Gabriel simplemente le había dado la espalda a Adam, y el joven lo tomó como un buen indicio, creyó que tal vez su maestro al fin se había rendido con él, pero respecto a Gabriel, una vez más, Adam se equivocó.
Por la mañana, mientras él dormía placenteramente, alguien entró en sus habitaciones sin mayor problema. Adam estuvo a punto de pelear, pero se dio cuenta de que era el Capitán de la Guardia. Un hombre más o menos molesto al que Gabriel respetaba.
El Capitán estaba ahí para solicitar los servicios de Adam.
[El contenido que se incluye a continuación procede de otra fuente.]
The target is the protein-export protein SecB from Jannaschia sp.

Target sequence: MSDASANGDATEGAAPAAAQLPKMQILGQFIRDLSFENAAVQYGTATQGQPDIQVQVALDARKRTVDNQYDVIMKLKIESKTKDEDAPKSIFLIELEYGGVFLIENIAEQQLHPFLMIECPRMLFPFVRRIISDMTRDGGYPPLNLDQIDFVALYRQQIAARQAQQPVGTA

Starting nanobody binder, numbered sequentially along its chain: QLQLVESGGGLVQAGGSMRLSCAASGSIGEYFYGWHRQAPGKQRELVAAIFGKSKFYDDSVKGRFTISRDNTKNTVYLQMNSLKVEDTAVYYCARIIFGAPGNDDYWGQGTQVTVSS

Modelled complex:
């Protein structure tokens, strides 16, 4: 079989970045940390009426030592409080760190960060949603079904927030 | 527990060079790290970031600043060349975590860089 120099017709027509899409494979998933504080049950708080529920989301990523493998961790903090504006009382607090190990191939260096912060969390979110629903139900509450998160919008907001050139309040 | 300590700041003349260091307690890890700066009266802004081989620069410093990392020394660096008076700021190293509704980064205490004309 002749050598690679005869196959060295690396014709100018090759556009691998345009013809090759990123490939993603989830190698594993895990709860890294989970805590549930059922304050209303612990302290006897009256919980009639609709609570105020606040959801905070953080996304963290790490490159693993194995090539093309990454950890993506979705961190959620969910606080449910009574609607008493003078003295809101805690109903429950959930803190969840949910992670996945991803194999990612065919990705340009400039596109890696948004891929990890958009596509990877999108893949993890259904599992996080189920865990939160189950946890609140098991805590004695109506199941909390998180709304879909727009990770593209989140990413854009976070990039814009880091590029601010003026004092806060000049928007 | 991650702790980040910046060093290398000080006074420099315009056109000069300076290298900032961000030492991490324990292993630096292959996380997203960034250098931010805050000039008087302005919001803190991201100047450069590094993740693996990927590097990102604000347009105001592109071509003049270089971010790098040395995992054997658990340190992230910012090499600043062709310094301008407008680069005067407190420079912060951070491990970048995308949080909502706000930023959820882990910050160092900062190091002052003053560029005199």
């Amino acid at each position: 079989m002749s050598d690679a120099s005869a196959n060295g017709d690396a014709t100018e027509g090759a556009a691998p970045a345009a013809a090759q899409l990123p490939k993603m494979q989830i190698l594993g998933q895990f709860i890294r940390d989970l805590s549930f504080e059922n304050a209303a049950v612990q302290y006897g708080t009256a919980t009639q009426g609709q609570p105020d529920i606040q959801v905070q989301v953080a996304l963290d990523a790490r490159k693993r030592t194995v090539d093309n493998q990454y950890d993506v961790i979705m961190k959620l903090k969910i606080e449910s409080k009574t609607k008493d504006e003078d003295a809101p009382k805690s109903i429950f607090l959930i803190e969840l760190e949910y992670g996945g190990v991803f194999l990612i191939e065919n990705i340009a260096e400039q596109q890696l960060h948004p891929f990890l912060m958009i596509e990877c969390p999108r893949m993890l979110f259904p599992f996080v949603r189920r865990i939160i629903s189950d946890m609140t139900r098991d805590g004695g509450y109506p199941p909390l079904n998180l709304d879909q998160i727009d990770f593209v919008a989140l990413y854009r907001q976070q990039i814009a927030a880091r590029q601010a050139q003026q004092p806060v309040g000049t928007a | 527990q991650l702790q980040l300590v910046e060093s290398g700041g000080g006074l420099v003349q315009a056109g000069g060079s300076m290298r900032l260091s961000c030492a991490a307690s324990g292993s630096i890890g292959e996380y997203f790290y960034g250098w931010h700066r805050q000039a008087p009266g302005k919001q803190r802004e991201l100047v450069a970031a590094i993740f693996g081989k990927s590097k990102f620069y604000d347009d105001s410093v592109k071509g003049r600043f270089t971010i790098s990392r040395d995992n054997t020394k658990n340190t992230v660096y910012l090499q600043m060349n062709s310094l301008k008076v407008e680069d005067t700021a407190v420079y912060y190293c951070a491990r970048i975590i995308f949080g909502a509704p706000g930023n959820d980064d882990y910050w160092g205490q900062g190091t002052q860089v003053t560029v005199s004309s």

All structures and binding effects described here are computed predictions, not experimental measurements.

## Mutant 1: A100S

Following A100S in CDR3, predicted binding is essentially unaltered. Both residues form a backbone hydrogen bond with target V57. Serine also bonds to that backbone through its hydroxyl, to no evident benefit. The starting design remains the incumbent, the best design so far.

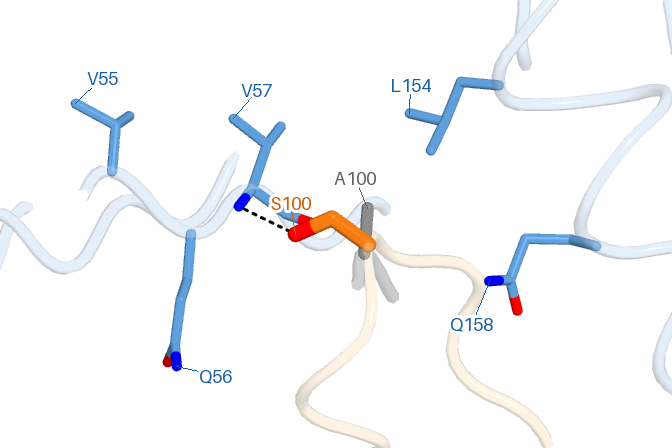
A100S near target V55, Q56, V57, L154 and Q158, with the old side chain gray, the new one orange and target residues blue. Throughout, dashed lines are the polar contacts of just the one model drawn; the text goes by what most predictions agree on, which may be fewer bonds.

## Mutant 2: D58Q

El guerrero se vistió rápidamente, creyendo que se trataba de una misión en la que le pagarían, pues había gastado mucho oro en la taberna la noche anterior.
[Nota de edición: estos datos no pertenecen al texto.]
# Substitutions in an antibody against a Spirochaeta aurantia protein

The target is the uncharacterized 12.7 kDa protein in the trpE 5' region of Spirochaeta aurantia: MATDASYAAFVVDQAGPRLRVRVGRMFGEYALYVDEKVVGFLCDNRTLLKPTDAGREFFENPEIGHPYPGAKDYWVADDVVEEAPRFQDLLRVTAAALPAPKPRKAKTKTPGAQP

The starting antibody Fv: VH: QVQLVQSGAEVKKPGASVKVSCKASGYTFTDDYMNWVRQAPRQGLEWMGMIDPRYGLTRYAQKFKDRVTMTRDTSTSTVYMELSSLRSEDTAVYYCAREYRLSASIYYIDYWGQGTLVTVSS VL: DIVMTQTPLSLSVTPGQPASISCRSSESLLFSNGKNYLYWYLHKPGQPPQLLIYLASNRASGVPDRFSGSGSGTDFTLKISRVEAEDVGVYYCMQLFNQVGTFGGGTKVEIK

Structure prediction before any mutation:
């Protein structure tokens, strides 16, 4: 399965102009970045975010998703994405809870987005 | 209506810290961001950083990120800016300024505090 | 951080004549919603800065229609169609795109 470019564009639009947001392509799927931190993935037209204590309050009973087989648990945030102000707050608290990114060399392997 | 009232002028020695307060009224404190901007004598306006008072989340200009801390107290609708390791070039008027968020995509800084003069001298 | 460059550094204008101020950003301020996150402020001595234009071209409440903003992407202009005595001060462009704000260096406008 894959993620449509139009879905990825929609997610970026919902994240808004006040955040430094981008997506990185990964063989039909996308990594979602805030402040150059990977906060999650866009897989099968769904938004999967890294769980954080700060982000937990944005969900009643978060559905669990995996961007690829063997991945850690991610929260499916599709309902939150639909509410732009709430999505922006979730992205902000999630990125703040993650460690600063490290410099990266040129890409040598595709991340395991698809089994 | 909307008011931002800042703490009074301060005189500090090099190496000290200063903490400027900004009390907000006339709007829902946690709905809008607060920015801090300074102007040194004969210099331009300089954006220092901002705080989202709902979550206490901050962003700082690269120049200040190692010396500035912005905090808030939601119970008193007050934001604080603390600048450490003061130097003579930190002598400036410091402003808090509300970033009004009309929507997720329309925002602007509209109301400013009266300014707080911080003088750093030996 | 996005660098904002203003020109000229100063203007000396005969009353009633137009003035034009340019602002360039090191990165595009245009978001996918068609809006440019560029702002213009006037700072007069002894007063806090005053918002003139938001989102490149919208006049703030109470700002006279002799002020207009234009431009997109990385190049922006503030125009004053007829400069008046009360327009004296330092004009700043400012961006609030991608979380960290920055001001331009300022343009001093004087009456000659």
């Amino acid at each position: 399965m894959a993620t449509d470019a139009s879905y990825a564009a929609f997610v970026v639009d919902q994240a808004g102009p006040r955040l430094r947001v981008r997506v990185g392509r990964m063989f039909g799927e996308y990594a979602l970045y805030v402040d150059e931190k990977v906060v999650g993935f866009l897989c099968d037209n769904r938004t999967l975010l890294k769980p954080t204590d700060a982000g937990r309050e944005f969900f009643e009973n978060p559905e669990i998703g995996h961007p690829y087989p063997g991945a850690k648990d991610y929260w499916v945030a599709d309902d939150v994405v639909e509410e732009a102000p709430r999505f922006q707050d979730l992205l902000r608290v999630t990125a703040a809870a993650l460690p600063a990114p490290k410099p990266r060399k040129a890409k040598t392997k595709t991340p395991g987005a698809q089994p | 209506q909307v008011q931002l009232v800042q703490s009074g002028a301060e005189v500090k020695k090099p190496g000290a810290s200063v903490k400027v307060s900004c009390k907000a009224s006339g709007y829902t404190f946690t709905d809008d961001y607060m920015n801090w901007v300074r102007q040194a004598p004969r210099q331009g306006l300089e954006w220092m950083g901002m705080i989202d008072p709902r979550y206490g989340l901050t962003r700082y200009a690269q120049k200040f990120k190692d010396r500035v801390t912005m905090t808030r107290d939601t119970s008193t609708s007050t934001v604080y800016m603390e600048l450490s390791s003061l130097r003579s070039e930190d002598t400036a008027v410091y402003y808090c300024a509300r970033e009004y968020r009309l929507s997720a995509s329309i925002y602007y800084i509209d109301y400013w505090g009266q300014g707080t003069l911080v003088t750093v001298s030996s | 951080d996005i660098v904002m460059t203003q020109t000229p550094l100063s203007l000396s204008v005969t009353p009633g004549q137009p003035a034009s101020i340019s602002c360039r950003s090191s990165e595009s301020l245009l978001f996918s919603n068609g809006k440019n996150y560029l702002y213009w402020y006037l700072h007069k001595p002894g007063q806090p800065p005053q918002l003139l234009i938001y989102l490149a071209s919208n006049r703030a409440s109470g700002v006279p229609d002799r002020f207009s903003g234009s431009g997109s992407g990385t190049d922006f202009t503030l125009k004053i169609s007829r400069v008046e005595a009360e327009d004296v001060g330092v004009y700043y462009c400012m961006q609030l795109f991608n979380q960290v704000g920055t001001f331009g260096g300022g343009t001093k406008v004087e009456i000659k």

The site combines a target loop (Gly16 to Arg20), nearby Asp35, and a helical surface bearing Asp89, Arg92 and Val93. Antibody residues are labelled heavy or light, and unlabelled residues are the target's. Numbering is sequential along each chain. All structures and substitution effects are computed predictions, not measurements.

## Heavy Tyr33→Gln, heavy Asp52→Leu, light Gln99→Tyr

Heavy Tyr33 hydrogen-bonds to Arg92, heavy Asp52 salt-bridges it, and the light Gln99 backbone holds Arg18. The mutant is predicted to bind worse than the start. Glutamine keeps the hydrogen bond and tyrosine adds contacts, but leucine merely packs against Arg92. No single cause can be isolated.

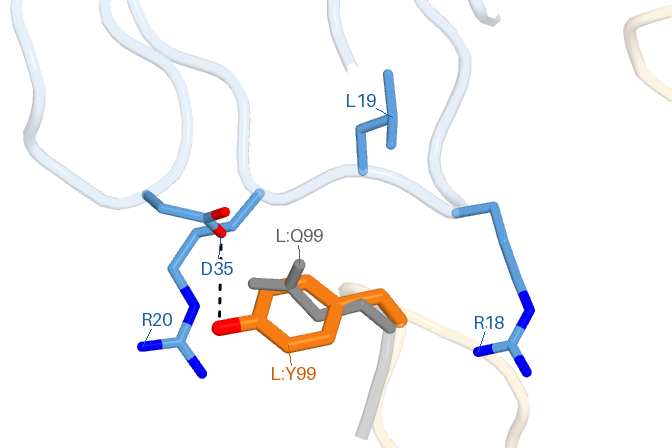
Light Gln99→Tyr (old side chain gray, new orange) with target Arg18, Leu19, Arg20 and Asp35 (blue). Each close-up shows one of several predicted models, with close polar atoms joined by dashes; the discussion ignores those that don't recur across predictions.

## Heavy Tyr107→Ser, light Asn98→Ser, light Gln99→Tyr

Ahora, de pie en el salón de damas de la reina, el guerrero se daba cuenta de que no estaba cumpliendo una misión, más bien un castigo.
Gabriel le había pedido al Capitán de la Guardia que lo llevara a vigilar a las damas de la corte, mientras Adam trataba de luchar contra el sueño y la resaca.
El salón era de color rosa pálido y algunos toques en oro. Se preguntó porque la temida reina utilizaba esos colores y no la sala de tortura. Para él daban el mismo resultado: Obtención de información.
Ignoró la coqueta caída de ojos de una de las jóvenes damas y bostezó. Uno de los guardias carraspeó en su dirección para darle una lección de buenos modales.
¡Al diablo los buenos modales!
—Mis señoras— dijo Adam con una reverencia—. Me encantaría pasar más de mi valioso tiempo en compañía de tan distinguida categoría y belleza. Pero el deber llama. Ha sido un placer.
Y entre risas y suspiros, Adam atravesó la habitación y salió casi dando un portazo. Afuera había otros dos guardias, quienes le regalaron una sonrisa de complicidad y negativas de cabeza.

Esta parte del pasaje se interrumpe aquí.